■ What to produce: Please copy each line of the data that includes the string "packing".

■ Exercise material:
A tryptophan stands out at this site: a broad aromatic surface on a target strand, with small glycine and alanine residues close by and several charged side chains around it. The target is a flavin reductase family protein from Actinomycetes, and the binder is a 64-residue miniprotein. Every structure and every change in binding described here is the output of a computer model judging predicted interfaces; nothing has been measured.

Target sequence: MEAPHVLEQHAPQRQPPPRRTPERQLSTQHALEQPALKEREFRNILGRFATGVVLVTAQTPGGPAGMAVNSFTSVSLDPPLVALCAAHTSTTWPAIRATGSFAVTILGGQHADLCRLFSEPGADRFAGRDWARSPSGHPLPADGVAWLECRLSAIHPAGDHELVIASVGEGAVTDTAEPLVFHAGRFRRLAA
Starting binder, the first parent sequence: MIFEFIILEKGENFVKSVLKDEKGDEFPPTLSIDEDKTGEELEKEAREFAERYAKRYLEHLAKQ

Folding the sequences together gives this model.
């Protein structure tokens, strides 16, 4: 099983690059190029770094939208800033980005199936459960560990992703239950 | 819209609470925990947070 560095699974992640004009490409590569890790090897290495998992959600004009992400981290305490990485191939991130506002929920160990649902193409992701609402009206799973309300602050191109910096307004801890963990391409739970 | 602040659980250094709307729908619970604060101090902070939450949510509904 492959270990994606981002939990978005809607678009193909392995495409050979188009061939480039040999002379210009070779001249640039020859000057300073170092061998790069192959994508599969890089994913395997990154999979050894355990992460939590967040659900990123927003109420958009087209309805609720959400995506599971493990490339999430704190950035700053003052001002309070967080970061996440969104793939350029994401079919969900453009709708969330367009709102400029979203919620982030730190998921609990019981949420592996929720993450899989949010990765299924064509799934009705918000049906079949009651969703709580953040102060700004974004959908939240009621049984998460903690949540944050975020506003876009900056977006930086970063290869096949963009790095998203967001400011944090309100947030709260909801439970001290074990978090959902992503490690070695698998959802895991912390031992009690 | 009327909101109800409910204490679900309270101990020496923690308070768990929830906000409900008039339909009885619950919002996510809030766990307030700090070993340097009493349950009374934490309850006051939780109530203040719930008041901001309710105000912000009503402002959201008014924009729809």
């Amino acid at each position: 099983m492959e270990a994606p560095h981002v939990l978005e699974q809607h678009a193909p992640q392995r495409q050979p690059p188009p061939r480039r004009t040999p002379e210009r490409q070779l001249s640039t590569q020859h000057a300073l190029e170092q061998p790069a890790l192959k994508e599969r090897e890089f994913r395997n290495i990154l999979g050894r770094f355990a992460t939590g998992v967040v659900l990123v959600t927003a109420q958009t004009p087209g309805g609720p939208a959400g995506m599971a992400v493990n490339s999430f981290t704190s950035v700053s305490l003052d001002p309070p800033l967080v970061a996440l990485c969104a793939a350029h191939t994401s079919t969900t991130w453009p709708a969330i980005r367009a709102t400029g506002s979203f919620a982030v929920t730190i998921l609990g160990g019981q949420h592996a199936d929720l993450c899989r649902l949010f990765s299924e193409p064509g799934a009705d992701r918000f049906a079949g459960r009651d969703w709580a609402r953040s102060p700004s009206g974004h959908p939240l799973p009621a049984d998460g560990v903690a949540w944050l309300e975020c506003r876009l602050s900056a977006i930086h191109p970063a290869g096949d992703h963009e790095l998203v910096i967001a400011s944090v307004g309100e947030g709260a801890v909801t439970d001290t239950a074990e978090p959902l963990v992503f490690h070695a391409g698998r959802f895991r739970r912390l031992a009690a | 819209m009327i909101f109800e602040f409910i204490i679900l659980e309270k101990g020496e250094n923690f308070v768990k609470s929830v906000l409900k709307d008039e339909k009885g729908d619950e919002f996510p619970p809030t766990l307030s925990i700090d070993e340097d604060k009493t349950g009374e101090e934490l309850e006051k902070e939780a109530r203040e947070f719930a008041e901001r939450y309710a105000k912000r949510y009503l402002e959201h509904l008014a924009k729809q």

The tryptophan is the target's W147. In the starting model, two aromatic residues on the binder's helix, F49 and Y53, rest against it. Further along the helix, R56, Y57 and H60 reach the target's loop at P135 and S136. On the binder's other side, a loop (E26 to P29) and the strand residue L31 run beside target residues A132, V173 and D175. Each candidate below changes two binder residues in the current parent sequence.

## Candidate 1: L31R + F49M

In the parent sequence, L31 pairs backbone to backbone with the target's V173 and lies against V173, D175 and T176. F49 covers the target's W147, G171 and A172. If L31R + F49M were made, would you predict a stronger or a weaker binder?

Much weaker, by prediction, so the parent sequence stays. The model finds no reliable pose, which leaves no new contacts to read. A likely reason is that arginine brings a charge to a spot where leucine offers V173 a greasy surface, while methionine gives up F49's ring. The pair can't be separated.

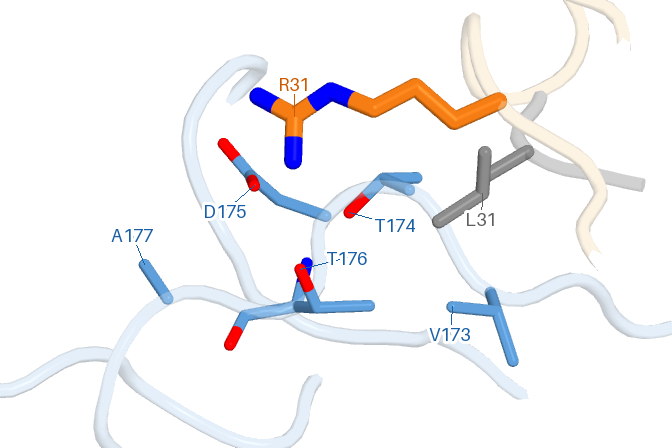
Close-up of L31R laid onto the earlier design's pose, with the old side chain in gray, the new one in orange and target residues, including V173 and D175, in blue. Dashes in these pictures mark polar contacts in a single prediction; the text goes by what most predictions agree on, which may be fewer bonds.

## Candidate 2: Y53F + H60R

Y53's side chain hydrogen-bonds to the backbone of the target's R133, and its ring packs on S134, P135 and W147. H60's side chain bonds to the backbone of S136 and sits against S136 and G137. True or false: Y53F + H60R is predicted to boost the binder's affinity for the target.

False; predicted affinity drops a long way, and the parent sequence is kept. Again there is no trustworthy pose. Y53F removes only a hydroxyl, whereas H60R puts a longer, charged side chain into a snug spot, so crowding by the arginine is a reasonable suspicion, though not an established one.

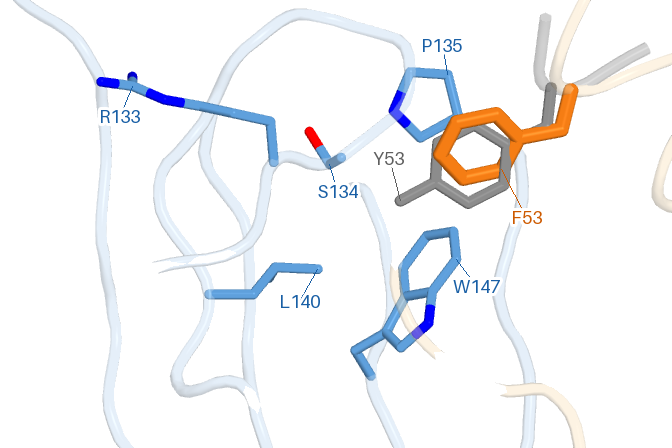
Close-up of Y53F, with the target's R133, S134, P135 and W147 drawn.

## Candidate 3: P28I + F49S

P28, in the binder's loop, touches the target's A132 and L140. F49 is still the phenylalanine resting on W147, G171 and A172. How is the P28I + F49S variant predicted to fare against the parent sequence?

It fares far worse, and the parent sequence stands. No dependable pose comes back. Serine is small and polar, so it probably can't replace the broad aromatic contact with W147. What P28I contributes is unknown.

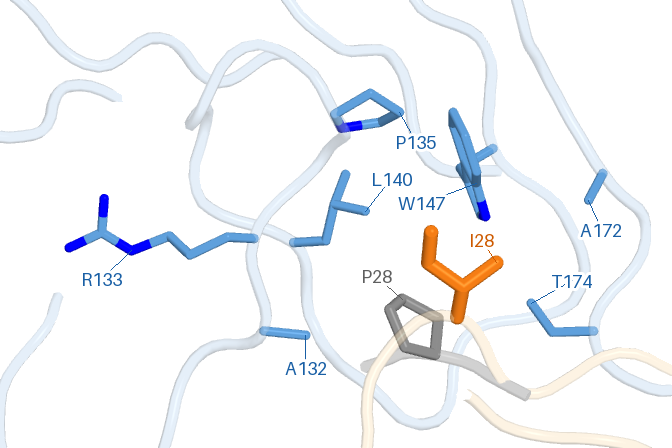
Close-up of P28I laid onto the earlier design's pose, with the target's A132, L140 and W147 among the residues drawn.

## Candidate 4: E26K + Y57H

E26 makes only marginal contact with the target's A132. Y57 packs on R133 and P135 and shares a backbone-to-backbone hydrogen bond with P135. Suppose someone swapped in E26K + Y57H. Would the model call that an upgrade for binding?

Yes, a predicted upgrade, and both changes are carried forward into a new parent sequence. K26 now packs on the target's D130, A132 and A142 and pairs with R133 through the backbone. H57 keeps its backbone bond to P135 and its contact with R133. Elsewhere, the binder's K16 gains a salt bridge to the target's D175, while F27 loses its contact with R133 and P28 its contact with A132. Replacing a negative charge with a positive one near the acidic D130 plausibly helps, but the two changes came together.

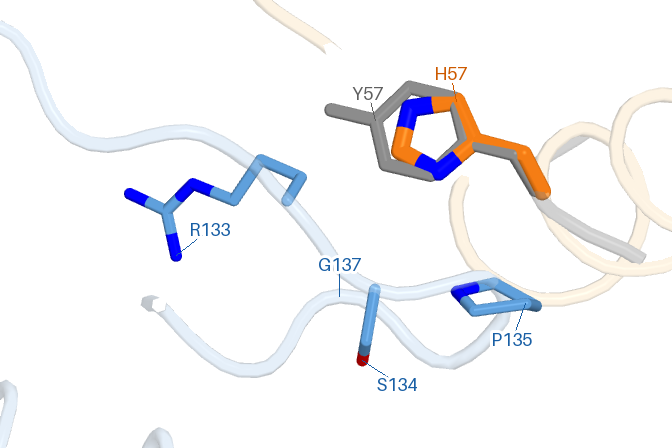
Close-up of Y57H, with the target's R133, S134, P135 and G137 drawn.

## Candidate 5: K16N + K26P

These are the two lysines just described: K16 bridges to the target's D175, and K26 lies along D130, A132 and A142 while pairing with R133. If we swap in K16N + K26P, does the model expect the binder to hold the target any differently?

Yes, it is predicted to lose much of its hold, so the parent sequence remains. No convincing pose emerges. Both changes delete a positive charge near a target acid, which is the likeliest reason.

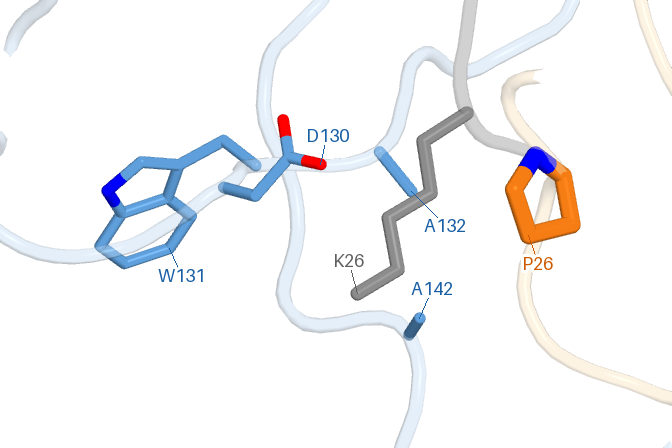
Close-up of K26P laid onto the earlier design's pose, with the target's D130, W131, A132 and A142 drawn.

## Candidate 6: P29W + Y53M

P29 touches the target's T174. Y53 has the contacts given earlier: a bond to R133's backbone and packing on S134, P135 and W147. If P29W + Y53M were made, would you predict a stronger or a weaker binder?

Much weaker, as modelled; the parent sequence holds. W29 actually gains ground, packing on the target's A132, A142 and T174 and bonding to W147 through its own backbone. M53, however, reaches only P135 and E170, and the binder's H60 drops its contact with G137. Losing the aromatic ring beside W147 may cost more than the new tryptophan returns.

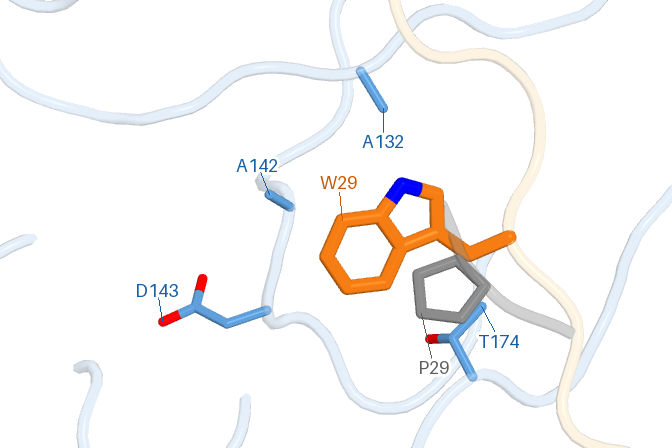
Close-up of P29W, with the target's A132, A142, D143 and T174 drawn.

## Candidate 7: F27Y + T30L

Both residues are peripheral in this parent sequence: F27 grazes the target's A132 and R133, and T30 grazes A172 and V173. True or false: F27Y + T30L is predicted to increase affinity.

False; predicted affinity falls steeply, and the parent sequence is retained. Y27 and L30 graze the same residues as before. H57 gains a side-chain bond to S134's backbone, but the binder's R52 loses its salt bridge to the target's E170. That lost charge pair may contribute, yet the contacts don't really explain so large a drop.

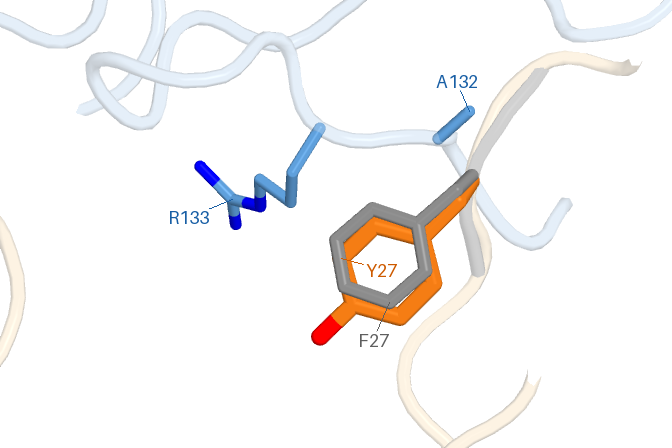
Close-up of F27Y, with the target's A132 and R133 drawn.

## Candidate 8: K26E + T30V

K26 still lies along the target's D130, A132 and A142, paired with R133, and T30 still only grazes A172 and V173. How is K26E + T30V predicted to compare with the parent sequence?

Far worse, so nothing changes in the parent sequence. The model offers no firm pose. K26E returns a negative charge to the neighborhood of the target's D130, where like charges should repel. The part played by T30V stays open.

■ Response to the task:
P29 touches the target's T174. Y53 has the contacts given earlier: a bond to R133's backbone and packing on S134, P135 and W147. If P29W + Y53M were made, would you predict a stronger or a weaker binder?
Much weaker, as modelled; the parent sequence holds. W29 actually gains ground, packing on the target's A132, A142 and T174 and bonding to W147 through its own backbone. M53, however, reaches only P135 and E170, and the binder's H60 drops its contact with G137. Losing the aromatic ring beside W147 may cost more than the new tryptophan returns.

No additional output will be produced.